EXERCISE: Skip the pictures. Output only the lines below starting at the line with "## Around target Tyr57 and the flanking loops" and ending at the line with "Phe2Tyr among target", both ends included, exactly as they are.
DATA TO EXAMINE Block Start
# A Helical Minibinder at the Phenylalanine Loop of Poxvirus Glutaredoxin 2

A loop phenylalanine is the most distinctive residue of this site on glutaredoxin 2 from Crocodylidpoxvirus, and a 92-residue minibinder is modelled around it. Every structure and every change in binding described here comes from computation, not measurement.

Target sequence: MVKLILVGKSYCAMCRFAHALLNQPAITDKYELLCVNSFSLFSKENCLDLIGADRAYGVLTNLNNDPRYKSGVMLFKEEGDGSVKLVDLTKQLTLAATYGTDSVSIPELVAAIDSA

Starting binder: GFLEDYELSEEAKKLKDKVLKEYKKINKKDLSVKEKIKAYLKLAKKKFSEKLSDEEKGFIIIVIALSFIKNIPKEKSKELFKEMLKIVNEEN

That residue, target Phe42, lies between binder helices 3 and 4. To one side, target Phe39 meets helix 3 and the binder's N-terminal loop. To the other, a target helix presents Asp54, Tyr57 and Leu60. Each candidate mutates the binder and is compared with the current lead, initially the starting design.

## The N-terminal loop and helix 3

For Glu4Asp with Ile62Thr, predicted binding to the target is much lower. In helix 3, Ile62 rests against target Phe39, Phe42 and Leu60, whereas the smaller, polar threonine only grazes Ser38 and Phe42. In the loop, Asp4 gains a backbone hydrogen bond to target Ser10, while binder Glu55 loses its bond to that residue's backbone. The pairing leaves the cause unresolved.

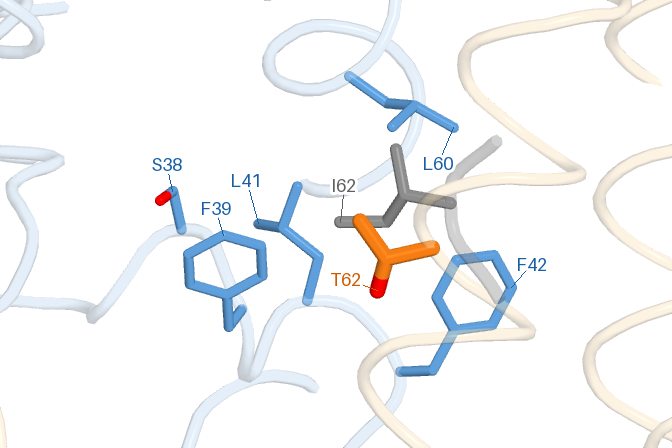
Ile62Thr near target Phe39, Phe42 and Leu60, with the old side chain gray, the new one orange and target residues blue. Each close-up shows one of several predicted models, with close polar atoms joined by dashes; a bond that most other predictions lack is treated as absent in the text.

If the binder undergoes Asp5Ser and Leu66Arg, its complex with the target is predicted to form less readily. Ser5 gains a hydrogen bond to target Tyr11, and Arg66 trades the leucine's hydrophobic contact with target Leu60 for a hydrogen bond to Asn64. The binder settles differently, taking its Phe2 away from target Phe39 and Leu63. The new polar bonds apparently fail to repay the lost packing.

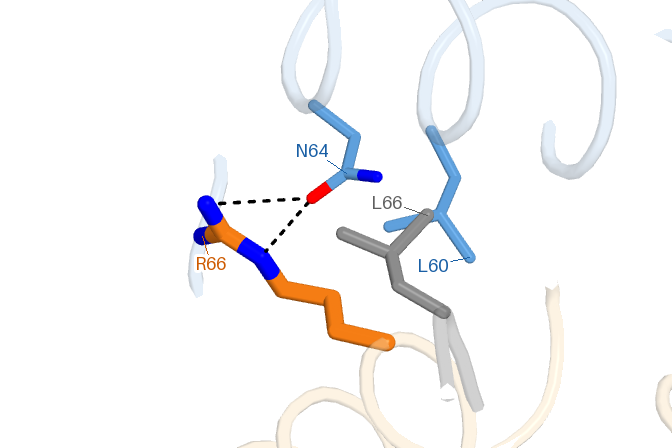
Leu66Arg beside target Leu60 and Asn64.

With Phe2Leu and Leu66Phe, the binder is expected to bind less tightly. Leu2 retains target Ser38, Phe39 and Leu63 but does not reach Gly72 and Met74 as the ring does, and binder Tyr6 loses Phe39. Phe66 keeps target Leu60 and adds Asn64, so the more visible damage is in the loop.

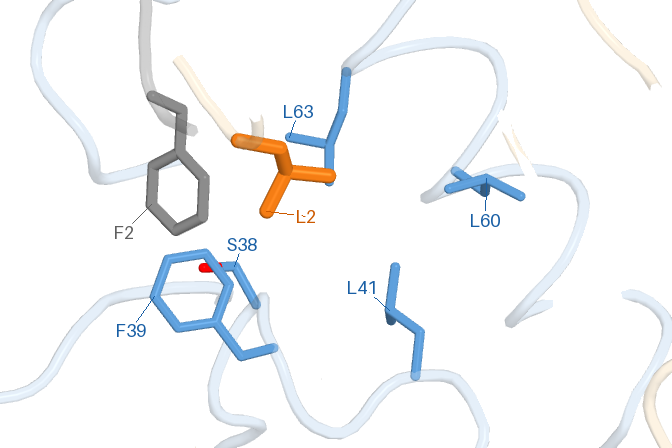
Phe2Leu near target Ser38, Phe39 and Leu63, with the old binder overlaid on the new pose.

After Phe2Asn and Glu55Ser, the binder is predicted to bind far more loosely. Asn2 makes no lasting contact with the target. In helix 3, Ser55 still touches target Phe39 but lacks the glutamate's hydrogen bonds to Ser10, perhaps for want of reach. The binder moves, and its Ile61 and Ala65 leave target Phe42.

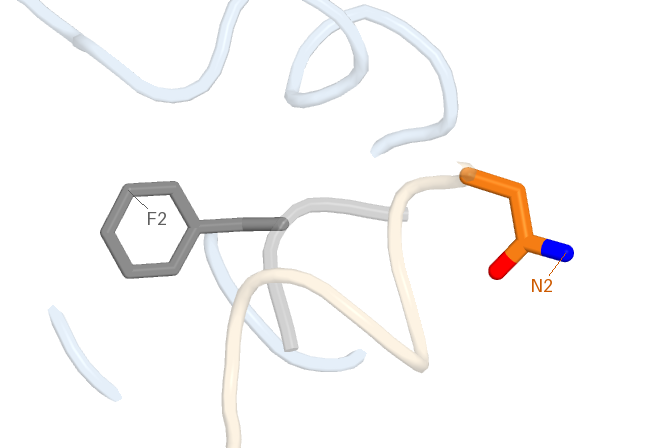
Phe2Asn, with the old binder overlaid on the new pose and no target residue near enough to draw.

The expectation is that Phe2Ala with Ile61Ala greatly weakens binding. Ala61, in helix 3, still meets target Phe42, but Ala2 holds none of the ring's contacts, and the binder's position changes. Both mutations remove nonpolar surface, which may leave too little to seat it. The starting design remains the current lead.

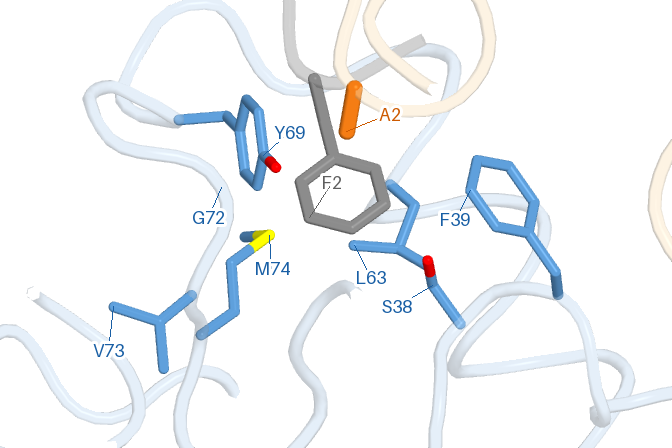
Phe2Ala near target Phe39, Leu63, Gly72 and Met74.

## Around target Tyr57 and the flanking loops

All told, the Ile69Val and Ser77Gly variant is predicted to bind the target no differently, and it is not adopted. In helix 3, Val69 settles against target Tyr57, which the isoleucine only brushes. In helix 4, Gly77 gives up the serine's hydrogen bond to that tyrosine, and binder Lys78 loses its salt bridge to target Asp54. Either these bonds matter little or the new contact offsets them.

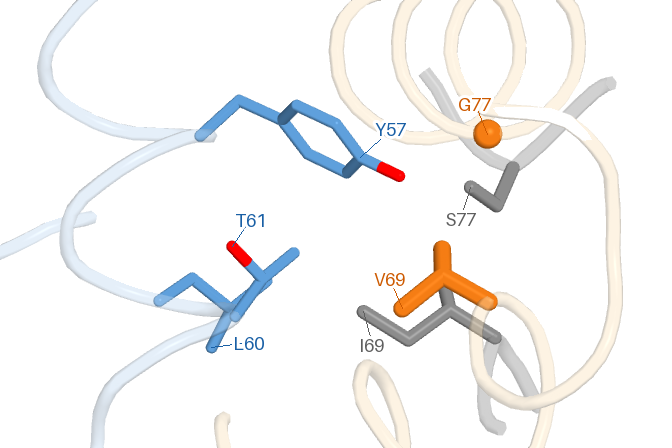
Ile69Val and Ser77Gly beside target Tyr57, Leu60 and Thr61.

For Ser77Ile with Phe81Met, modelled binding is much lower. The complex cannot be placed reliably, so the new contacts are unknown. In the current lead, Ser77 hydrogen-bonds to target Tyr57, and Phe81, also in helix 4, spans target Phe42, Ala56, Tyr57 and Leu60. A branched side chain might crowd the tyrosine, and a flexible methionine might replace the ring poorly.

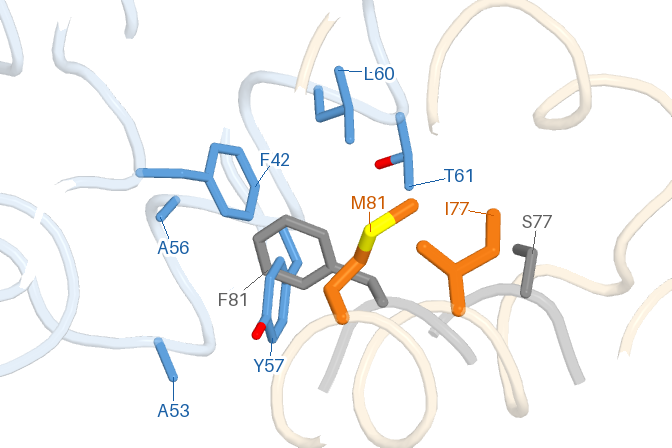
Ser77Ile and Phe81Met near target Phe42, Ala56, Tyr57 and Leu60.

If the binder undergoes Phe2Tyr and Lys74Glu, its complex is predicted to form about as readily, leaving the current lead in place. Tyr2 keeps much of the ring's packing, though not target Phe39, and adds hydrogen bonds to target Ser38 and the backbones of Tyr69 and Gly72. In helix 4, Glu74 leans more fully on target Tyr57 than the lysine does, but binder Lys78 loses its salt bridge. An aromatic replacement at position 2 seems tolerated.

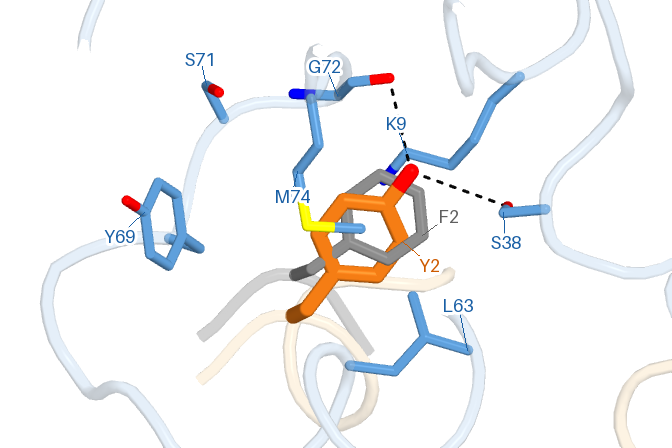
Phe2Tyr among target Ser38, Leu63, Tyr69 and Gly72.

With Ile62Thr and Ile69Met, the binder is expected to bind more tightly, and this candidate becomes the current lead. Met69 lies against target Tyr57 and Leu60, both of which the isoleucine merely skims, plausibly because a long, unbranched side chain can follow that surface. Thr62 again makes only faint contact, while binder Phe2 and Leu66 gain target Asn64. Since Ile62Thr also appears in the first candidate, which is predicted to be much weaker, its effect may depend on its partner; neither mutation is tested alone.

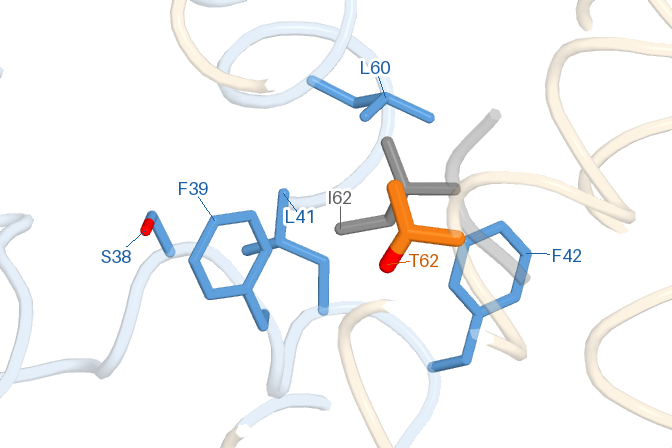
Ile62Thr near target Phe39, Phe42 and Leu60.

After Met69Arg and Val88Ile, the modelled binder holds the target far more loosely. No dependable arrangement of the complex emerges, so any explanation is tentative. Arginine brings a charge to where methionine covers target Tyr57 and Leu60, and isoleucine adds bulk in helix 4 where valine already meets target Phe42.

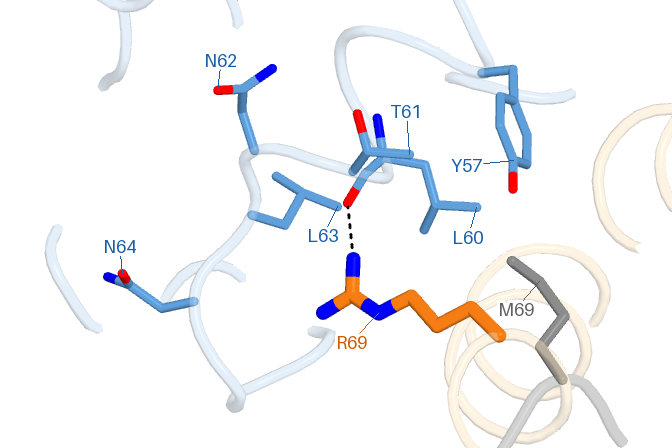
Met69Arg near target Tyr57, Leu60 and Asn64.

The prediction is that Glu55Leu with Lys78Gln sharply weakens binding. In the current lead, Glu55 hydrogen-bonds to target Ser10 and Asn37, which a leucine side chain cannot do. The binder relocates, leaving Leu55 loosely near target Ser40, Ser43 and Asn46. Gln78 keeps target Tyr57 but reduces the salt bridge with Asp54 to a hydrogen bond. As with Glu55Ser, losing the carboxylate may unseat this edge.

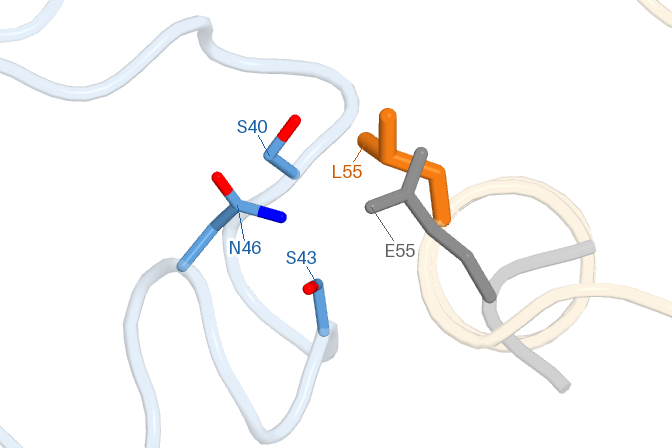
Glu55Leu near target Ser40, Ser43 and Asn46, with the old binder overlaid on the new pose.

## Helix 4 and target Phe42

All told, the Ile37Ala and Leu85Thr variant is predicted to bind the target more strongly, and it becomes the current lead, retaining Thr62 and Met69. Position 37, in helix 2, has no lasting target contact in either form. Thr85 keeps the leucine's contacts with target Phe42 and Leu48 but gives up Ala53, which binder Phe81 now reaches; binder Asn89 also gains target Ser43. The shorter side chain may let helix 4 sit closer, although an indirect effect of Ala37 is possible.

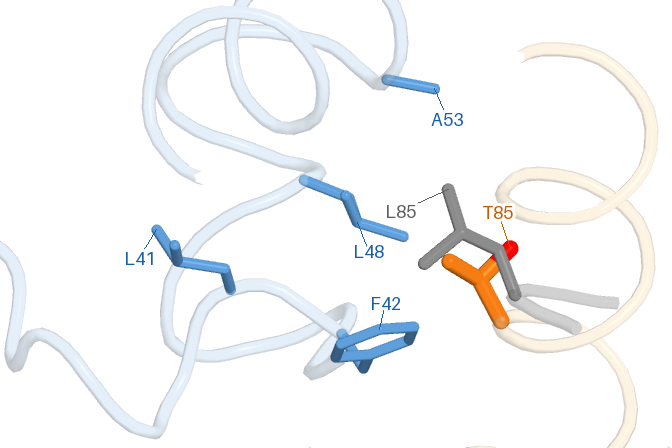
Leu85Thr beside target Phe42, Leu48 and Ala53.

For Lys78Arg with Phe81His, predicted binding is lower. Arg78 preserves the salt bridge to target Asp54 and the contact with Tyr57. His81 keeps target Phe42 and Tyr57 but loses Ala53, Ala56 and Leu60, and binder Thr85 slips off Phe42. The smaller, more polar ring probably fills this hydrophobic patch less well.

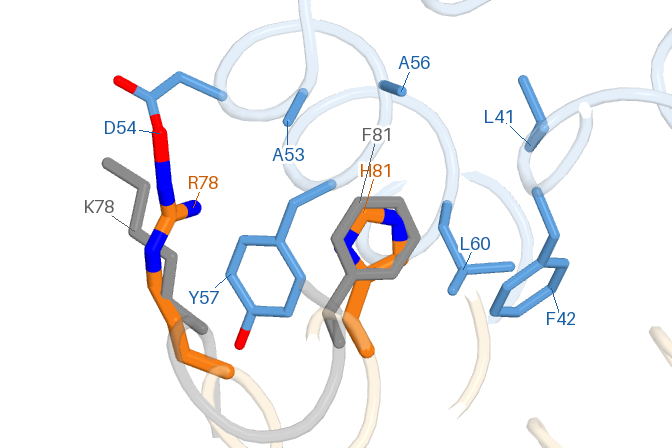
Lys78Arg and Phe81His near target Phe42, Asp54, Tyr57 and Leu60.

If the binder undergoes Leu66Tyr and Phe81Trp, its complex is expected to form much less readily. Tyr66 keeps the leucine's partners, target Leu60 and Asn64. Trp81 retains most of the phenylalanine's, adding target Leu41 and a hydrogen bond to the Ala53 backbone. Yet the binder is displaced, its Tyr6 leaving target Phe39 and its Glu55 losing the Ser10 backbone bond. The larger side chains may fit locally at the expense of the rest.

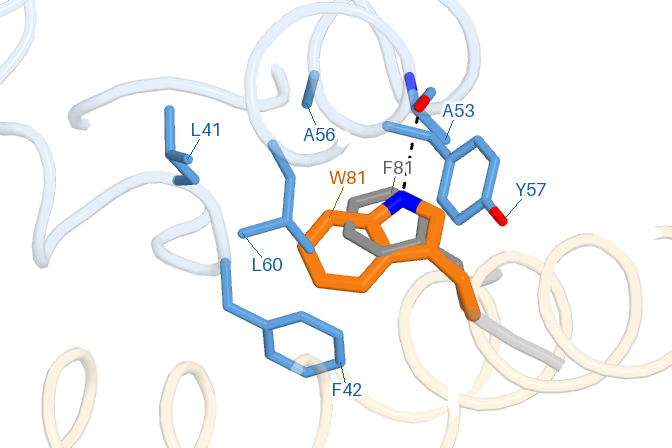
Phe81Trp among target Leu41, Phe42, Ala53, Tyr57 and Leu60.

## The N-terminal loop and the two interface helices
DATA TO EXAMINE Block End
ANSWER BOX:
## Around target Tyr57 and the flanking loops

All told, the Ile69Val and Ser77Gly variant is predicted to bind the target no differently, and it is not adopted. In helix 3, Val69 settles against target Tyr57, which the isoleucine only brushes. In helix 4, Gly77 gives up the serine's hydrogen bond to that tyrosine, and binder Lys78 loses its salt bridge to target Asp54. Either these bonds matter little or the new contact offsets them.

Ile69Val and Ser77Gly beside target Tyr57, Leu60 and Thr61.

For Ser77Ile with Phe81Met, modelled binding is much lower. The complex cannot be placed reliably, so the new contacts are unknown. In the current lead, Ser77 hydrogen-bonds to target Tyr57, and Phe81, also in helix 4, spans target Phe42, Ala56, Tyr57 and Leu60. A branched side chain might crowd the tyrosine, and a flexible methionine might replace the ring poorly.

Ser77Ile and Phe81Met near target Phe42, Ala56, Tyr57 and Leu60.

If the binder undergoes Phe2Tyr and Lys74Glu, its complex is predicted to form about as readily, leaving the current lead in place. Tyr2 keeps much of the ring's packing, though not target Phe39, and adds hydrogen bonds to target Ser38 and the backbones of Tyr69 and Gly72. In helix 4, Glu74 leans more fully on target Tyr57 than the lysine does, but binder Lys78 loses its salt bridge. An aromatic replacement at position 2 seems tolerated.

Phe2Tyr among target Ser38, Leu63, Tyr69 and Gly72.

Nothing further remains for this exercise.